GM removes steering wheel, pedals from self-driving Bolt

- Greg Gardner Detroit Free Press USA TODAY NETWORK

Look Ma, no hands and no feet. But first, what does Uncle Sam say?

General Motors has asked the government to approve test fleets of the latest iteration of its autonomous Chevy Bolt, which has no steering wheel, accelerato­r or brake pedal. Such approval is necessary before any manufactur­er can operate fully driverless vehicles for commercial purposes.

GM said in November that it expected to transport people and cargo with selfdrivin­g vehicles in big cities in 2019.

Since acquiring Cruise Automation, a San Francisco startup, in spring 2016, GM and Cruise have developed four generation­s of autonomous Chevrolet Bolt EVs. But the last version has no steering wheel, and no pedals for accelerati­ng or braking.

Those functions are handled by software, sensors and a laser-guidance technology called LiDAR.

Seven states, including Michigan, allow such vehicles to be tested with federal approval. The other six are North Carolina, Tennessee, Georgia, Texas, Colorado and Nevada.

But before a vehicle can transport people, it must meet a battery of standards set by the National Highway Traffic Safety Administra­tion.
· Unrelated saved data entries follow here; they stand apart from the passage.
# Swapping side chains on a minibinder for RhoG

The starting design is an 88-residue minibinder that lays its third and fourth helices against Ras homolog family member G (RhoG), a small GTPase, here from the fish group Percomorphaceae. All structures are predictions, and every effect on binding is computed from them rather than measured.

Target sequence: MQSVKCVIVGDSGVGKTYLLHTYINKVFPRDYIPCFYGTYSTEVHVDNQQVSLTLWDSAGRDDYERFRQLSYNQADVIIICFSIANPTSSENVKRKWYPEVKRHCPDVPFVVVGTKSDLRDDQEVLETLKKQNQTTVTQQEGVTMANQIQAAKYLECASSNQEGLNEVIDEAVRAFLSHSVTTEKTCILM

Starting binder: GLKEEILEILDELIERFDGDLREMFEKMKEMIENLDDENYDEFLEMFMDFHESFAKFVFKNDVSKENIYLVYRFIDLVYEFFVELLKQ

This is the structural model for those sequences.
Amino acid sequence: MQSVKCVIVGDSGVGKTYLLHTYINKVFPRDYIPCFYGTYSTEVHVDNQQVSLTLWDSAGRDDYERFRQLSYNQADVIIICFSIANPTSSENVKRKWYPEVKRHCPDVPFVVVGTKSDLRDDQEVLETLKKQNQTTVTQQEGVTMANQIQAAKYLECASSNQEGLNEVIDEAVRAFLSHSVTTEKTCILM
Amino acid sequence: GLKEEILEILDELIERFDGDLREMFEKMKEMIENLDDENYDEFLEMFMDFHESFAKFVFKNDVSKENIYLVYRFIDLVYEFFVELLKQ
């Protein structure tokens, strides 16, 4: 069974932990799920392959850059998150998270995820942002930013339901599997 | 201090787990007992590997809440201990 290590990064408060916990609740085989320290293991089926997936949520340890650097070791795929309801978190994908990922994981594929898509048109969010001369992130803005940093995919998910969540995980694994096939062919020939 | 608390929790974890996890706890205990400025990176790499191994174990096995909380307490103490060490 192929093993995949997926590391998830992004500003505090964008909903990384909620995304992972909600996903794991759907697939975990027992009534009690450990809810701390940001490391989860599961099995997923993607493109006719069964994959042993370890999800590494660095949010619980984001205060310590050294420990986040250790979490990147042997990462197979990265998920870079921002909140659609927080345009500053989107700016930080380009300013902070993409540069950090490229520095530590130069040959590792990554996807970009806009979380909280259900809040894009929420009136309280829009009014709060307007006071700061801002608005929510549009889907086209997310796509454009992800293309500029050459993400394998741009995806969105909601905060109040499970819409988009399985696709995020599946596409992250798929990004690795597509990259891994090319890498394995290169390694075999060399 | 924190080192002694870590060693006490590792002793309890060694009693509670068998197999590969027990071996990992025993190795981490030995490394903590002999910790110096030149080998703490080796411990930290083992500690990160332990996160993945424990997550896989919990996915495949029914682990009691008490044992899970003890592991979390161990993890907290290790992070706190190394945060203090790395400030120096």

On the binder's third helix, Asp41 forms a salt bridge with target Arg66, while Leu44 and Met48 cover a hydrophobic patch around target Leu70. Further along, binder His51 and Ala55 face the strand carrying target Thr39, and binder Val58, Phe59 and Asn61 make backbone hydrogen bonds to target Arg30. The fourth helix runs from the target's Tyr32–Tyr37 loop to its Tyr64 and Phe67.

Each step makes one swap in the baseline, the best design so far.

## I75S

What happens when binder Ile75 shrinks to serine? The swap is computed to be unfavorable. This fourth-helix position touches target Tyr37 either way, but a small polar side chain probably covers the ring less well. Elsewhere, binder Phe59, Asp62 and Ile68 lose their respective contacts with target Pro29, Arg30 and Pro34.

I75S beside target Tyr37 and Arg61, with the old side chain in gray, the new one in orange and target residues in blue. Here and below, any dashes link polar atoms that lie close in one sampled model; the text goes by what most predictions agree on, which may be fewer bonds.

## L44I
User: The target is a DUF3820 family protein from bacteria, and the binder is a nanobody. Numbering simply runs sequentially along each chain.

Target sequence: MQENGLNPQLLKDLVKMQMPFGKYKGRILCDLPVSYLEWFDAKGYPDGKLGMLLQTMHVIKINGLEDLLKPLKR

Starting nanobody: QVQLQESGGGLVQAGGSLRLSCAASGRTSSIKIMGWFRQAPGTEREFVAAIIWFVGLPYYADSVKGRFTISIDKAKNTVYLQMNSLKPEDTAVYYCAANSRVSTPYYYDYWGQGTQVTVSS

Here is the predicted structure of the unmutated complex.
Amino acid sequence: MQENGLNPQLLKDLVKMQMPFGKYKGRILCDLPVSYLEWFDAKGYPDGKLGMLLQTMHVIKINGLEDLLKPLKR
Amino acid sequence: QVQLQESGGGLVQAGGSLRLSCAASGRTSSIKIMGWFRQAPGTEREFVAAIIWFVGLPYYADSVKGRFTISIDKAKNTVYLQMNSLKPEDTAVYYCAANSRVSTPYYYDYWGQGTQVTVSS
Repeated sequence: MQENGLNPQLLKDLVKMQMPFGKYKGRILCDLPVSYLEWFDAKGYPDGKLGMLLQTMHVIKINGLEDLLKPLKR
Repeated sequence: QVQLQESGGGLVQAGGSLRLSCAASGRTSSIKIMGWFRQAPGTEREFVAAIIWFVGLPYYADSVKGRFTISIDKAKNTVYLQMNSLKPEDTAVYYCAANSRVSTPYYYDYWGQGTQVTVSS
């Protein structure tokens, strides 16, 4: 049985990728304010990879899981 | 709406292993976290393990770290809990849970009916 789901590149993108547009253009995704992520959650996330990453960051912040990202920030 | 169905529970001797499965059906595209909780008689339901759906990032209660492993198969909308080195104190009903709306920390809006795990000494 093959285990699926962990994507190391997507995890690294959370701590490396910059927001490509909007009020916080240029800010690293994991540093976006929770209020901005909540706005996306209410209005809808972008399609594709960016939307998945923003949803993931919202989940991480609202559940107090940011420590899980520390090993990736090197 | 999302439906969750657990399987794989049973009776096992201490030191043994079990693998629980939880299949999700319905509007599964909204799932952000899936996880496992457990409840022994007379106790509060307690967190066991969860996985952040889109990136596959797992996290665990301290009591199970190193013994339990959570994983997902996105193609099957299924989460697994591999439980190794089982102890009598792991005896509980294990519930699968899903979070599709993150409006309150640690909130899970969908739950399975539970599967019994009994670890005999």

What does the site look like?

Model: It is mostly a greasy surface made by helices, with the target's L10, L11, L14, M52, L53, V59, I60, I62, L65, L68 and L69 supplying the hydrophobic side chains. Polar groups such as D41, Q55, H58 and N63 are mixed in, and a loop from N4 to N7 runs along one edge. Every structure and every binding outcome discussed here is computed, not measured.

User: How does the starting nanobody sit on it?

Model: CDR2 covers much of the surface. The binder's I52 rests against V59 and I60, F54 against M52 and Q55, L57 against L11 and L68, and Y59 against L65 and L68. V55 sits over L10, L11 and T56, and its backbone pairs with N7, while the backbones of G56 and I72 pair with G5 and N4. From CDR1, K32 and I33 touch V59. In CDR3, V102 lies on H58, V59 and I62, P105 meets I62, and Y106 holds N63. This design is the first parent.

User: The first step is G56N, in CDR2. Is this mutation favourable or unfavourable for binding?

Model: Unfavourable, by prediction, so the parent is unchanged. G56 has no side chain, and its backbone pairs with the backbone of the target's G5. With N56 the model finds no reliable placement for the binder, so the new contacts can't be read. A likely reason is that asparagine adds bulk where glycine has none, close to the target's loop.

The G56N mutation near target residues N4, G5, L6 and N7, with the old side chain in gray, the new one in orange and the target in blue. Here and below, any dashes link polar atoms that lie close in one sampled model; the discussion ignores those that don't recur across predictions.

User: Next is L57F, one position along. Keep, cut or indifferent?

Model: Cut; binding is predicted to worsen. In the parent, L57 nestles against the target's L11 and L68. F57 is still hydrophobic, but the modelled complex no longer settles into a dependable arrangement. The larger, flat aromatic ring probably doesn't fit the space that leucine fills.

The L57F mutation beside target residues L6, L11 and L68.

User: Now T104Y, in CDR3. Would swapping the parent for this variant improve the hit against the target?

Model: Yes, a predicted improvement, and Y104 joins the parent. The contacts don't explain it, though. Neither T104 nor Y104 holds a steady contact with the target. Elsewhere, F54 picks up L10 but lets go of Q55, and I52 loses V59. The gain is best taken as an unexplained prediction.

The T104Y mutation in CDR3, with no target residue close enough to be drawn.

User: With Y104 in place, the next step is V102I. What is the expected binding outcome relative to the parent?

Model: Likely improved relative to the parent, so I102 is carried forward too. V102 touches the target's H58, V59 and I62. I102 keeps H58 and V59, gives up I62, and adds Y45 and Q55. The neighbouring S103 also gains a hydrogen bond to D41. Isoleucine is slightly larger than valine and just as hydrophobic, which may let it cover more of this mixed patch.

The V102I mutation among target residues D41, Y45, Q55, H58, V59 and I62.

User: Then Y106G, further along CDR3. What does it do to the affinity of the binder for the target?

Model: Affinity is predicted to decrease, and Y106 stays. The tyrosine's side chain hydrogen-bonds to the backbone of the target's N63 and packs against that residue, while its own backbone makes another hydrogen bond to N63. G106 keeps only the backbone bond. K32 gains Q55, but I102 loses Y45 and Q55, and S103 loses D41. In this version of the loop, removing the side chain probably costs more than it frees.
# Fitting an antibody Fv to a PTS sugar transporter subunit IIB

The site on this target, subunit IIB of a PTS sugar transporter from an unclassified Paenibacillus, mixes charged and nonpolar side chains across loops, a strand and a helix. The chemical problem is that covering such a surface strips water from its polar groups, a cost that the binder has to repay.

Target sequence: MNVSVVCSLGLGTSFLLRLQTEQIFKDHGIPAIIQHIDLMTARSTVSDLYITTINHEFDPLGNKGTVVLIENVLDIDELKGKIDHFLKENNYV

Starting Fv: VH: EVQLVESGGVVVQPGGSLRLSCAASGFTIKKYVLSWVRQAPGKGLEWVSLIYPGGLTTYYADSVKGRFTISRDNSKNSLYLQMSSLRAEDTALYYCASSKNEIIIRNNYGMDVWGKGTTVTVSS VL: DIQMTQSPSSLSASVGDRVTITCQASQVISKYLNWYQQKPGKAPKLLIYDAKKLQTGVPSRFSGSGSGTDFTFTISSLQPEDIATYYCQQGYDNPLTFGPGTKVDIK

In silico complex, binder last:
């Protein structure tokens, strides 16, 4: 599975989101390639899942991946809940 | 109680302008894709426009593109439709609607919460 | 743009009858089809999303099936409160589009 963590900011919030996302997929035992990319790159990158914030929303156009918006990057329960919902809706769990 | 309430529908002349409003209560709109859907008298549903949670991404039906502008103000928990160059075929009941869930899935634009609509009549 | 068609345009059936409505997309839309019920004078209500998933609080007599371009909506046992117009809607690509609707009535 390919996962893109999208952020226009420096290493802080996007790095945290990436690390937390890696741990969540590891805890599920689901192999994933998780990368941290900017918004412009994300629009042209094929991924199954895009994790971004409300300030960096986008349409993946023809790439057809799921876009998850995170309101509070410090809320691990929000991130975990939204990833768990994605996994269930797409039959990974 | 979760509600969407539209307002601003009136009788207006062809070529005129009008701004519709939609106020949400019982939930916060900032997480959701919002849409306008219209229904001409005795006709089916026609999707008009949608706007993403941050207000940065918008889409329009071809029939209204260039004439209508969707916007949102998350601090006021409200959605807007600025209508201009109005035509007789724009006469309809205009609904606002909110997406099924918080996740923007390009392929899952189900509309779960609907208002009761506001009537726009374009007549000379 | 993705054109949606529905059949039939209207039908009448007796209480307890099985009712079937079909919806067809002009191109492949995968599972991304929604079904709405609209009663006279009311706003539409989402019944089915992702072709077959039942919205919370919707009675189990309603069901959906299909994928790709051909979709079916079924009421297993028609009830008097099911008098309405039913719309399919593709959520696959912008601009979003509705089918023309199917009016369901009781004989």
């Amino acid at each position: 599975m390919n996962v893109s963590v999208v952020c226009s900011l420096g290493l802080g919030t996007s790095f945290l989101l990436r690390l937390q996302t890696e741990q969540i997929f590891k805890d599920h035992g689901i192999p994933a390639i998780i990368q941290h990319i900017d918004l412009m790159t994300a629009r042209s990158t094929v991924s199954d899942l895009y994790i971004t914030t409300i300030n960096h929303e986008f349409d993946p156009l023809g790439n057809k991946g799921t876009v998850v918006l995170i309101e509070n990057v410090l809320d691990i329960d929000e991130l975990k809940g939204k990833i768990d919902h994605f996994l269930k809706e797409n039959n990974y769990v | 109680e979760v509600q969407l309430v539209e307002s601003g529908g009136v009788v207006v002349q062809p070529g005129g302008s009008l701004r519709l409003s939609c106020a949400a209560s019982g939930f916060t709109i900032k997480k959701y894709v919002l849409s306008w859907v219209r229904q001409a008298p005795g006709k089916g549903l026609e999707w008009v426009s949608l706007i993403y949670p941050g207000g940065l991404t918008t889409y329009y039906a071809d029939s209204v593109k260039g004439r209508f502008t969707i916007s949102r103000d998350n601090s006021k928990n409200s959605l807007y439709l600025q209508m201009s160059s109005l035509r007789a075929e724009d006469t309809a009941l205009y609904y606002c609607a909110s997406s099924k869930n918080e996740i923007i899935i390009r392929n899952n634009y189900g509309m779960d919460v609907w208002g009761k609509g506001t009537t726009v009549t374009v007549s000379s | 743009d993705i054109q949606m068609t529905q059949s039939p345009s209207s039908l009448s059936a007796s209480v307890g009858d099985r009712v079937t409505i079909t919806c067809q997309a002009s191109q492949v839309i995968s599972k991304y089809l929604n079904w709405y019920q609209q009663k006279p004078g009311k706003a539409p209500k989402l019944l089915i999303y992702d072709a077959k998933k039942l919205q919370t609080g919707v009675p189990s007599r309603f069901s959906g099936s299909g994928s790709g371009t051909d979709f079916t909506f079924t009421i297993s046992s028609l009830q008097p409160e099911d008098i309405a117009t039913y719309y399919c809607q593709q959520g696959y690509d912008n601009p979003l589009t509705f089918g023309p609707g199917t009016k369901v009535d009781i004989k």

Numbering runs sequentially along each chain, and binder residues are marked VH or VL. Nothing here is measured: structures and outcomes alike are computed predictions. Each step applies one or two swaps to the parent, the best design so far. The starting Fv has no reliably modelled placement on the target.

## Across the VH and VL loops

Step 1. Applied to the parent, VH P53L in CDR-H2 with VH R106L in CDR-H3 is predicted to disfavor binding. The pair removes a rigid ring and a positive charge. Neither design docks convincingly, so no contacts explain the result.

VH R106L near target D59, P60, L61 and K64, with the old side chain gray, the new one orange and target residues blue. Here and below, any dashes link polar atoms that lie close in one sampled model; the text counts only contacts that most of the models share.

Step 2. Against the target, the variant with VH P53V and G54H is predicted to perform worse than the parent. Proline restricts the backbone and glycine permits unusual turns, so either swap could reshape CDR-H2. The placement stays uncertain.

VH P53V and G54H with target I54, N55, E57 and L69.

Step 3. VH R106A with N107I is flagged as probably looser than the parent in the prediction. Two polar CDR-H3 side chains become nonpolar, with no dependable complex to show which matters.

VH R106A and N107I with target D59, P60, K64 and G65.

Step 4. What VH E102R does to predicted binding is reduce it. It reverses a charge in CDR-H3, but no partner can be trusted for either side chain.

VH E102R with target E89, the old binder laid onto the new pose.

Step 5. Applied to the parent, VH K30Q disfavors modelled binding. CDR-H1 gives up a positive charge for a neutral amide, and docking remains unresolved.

The legal problem is that those standards require compliance through tests with a human driver as well as manual steering, accelerati­on and braking controls.

Leading this journey through the regulatory process is Paul Hemmersbau­gh, former NHTSA general counsel who resigned from the agency a year ago to join GM as chief counsel and policy director for transporta­tion as a service.

“We are asking NHTSA to give us permission to meet the safety standards through a different approach because we can’t achieve them now without a human driver or steering wheel,” said Hemmersbau­gh. “When you don’t have a steering wheel it makes no sense to talk about an air bag in the steering wheel.”

But here’s another challenge: NHTSA has had no chief since former administra­tor Mark Rosekind left in November 2016. In April he was hired by Zoox, a San Francisco autonomous technology firm, as chief safety innovation officer.

For the last year, Jack Danielson, a career civil servant and fourth in the agency’s chain of command, has run NHTSA. Many key vacancies, including permanent chief counsel, director for government affairs and chief financial officer have not been filled.